→ **WORK ITEM**: In the records below, find the line containing "Biochemist: Call the"; restate it and every later line word for word, through the last.

→ **DATA TO USE**:
- - -

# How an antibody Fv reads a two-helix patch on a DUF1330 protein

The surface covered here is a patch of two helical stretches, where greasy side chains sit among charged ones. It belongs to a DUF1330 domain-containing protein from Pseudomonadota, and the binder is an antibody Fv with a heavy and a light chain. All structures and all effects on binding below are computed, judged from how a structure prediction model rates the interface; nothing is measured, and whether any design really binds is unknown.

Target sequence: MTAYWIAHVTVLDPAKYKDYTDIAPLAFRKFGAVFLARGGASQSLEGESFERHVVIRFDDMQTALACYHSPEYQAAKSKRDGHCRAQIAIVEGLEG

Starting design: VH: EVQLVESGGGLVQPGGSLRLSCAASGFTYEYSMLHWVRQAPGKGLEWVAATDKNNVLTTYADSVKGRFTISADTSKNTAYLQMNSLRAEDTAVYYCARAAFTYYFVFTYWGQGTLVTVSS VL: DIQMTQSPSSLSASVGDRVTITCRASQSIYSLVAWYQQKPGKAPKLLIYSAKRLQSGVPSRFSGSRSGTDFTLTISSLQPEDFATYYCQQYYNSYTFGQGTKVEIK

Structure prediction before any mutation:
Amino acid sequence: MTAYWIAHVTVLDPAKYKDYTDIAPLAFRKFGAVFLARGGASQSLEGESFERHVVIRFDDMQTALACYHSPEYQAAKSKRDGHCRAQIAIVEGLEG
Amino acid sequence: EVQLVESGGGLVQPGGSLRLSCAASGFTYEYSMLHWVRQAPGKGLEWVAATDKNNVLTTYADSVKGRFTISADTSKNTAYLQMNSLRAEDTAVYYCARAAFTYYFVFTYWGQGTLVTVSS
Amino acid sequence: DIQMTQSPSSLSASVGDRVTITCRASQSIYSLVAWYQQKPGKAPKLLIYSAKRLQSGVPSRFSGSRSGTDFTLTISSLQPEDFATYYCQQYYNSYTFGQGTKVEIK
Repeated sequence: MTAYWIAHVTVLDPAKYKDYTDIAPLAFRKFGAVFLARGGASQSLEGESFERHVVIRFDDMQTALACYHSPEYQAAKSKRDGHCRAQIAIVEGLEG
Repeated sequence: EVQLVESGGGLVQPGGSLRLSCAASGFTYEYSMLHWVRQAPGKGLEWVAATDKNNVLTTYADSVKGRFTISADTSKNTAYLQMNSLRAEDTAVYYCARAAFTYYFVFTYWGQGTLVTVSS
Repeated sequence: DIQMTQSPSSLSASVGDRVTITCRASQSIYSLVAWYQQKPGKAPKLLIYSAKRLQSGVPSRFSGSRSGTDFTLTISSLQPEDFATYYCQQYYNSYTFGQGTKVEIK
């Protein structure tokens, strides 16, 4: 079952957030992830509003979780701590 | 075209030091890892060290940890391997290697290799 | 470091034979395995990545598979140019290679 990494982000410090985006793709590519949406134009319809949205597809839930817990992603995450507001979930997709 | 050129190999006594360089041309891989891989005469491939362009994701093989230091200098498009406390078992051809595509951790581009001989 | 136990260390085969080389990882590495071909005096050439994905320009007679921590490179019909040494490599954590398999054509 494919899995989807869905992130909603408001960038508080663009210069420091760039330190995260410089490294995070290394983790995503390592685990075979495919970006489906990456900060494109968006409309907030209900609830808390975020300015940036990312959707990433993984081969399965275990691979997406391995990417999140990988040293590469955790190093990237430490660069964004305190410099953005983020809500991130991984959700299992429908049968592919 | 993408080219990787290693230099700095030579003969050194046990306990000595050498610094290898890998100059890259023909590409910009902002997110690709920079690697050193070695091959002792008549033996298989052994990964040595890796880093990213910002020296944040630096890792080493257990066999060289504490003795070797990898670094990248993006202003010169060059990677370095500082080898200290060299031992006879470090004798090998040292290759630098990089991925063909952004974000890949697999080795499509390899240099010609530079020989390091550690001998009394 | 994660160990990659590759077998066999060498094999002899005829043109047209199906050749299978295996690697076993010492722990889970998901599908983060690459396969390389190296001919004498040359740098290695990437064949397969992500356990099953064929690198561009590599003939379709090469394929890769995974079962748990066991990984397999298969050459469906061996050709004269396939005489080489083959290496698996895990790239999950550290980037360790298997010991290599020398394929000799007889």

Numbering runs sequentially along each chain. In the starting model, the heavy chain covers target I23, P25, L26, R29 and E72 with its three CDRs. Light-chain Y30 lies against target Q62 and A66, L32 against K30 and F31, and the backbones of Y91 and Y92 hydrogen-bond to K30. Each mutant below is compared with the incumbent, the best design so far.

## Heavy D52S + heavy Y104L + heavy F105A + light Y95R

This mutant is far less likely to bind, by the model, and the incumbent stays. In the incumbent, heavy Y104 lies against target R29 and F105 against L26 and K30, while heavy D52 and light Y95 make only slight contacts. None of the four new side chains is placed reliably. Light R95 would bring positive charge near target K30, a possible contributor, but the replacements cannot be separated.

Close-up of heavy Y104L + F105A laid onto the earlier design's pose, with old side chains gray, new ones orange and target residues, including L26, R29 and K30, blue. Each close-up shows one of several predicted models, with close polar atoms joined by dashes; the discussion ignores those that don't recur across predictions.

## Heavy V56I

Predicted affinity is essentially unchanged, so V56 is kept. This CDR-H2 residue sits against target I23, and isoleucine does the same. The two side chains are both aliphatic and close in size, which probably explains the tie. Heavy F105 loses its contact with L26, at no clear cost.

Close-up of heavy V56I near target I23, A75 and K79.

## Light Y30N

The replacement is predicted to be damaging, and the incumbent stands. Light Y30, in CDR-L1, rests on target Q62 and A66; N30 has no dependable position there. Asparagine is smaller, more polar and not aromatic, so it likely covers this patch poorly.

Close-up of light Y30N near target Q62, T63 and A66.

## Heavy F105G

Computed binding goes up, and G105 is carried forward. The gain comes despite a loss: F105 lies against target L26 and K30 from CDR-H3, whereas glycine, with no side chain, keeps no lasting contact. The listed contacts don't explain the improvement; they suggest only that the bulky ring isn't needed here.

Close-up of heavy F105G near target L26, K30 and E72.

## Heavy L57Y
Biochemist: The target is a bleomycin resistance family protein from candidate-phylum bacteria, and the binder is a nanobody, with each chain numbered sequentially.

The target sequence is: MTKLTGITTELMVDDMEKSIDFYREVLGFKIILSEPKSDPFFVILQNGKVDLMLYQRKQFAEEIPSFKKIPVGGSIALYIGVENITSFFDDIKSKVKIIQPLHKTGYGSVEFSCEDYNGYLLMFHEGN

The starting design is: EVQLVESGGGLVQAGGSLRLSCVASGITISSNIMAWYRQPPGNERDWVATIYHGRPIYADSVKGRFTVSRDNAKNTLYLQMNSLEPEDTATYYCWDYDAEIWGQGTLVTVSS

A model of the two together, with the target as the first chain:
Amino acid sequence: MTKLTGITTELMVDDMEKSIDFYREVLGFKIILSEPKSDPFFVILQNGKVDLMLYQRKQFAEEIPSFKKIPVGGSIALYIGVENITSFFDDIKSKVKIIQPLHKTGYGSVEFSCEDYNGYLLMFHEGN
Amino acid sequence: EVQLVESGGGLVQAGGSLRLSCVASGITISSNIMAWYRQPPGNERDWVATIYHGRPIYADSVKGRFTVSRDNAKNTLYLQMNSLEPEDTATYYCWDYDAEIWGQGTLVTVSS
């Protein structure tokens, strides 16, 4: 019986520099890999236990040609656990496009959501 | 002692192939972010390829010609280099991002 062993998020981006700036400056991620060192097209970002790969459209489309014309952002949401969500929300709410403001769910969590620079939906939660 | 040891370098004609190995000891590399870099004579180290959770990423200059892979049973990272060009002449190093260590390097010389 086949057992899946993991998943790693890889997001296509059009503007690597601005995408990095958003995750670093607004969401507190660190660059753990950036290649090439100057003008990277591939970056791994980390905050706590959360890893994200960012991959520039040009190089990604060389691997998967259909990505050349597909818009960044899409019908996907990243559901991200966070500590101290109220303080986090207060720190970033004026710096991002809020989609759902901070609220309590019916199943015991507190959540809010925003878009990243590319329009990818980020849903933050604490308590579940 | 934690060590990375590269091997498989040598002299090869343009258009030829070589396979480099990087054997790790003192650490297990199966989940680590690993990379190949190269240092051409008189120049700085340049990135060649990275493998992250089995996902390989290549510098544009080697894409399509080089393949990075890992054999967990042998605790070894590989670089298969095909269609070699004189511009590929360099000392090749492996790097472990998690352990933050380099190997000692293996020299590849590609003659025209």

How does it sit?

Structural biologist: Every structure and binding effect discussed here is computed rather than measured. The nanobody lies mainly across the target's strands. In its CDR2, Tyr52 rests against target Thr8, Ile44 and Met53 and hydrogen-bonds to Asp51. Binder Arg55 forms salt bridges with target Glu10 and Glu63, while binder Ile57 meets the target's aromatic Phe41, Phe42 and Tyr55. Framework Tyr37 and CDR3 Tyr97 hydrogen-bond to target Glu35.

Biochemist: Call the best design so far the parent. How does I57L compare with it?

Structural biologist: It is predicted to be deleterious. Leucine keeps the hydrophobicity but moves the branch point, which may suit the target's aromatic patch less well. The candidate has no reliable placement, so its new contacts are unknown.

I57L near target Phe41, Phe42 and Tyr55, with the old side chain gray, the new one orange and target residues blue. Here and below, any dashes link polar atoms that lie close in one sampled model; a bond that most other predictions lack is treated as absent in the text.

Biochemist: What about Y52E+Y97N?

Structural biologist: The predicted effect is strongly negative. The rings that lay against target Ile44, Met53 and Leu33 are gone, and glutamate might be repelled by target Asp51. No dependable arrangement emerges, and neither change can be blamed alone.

- - -

→ **ANSWER FOR THIS EXERCISE**:
Biochemist: Call the best design so far the parent. How does I57L compare with it?

Structural biologist: It is predicted to be deleterious. Leucine keeps the hydrophobicity but moves the branch point, which may suit the target's aromatic patch less well. The candidate has no reliable placement, so its new contacts are unknown.

I57L near target Phe41, Phe42 and Tyr55, with the old side chain gray, the new one orange and target residues blue. Here and below, any dashes link polar atoms that lie close in one sampled model; a bond that most other predictions lack is treated as absent in the text.

Biochemist: What about Y52E+Y97N?

Structural biologist: The predicted effect is strongly negative. The rings that lay against target Ile44, Met53 and Leu33 are gone, and glutamate might be repelled by target Asp51. No dependable arrangement emerges, and neither change can be blamed alone.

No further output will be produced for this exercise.